[Start of section]

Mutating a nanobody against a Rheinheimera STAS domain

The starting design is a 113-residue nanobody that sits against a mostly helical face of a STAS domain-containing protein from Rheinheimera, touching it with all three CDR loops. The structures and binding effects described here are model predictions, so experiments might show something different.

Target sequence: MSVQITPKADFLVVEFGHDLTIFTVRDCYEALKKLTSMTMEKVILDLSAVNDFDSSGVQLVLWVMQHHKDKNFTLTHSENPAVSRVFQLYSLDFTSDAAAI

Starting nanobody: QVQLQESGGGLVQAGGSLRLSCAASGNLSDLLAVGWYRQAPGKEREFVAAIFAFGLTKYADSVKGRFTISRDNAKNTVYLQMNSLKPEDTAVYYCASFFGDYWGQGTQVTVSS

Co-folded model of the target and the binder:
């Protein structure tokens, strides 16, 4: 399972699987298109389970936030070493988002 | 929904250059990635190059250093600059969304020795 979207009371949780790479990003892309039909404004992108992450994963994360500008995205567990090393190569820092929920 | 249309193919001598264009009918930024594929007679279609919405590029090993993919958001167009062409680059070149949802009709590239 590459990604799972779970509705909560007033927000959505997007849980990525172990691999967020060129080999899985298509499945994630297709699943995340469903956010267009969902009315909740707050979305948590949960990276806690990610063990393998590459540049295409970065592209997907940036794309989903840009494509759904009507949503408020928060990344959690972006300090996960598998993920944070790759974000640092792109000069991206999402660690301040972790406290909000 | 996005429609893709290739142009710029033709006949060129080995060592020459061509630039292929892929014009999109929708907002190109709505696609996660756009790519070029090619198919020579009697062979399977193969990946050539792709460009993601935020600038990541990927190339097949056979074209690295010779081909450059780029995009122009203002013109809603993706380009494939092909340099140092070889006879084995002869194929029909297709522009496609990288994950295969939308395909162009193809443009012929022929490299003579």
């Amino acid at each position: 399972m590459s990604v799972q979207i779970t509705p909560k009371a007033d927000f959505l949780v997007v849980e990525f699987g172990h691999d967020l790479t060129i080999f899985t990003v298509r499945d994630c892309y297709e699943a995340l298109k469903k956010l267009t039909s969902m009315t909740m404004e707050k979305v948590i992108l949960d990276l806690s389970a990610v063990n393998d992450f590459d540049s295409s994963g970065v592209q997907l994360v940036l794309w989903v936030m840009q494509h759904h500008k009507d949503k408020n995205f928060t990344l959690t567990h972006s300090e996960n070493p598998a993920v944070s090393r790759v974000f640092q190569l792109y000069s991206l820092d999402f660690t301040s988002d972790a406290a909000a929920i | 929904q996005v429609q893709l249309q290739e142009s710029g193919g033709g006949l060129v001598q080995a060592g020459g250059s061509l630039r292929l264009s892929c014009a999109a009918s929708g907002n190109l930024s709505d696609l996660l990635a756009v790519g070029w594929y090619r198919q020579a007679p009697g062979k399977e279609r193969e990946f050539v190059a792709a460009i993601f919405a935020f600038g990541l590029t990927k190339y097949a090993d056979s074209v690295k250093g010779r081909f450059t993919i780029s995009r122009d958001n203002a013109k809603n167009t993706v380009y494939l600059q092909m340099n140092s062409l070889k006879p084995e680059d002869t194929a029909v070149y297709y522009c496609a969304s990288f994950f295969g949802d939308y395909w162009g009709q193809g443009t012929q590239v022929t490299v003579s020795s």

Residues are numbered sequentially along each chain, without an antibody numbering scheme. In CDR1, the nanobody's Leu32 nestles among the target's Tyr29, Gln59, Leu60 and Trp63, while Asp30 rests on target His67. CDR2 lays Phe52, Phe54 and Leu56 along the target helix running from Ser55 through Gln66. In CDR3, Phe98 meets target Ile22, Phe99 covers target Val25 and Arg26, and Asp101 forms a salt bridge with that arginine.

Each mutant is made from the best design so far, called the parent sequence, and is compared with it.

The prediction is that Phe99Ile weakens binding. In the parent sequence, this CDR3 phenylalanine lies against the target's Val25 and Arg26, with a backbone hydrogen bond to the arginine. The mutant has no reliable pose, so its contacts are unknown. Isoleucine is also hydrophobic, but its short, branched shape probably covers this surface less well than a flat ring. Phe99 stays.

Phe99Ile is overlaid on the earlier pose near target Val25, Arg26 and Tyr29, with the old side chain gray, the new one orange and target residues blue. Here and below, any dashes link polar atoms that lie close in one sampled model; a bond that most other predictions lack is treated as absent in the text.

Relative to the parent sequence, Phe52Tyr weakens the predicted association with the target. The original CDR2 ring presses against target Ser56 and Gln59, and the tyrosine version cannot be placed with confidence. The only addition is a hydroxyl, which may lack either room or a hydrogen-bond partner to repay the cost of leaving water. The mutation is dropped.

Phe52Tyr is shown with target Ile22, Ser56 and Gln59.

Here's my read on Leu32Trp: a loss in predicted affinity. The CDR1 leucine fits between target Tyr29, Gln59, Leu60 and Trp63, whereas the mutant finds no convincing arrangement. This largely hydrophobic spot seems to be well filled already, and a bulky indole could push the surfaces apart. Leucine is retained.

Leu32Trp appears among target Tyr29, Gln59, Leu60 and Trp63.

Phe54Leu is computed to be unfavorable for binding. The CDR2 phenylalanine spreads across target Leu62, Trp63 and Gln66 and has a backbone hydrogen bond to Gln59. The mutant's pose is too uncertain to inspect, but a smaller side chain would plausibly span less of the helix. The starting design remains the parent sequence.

[End of section]

Task statement — From the records above, copy out the line with "Co-folded model of", the line with "structure tokens, strides", and every line between them, word for word.

Solution to this problem —
Co-folded model of the target and the binder:
């Protein structure tokens, strides 16, 4: 399972699987298109389970936030070493988002 | 929904250059990635190059250093600059969304020795 979207009371949780790479990003892309039909404004992108992450994963994360500008995205567990090393190569820092929920 | 249309193919001598264009009918930024594929007679279609919405590029090993993919958001167009062409680059070149949802009709590239 590459990604799972779970509705909560007033927000959505997007849980990525172990691999967020060129080999899985298509499945994630297709699943995340469903956010267009969902009315909740707050979305948590949960990276806690990610063990393998590459540049295409970065592209997907940036794309989903840009494509759904009507949503408020928060990344959690972006300090996960598998993920944070790759974000640092792109000069991206999402660690301040972790406290909000 | 996005429609893709290739142009710029033709006949060129080995060592020459061509630039292929892929014009999109929708907002190109709505696609996660756009790519070029090619198919020579009697062979399977193969990946050539792709460009993601935020600038990541990927190339097949056979074209690295010779081909450059780029995009122009203002013109809603993706380009494939092909340099140092070889006879084995002869194929029909297709522009496609990288994950295969939308395909162009193809443009012929022929490299003579």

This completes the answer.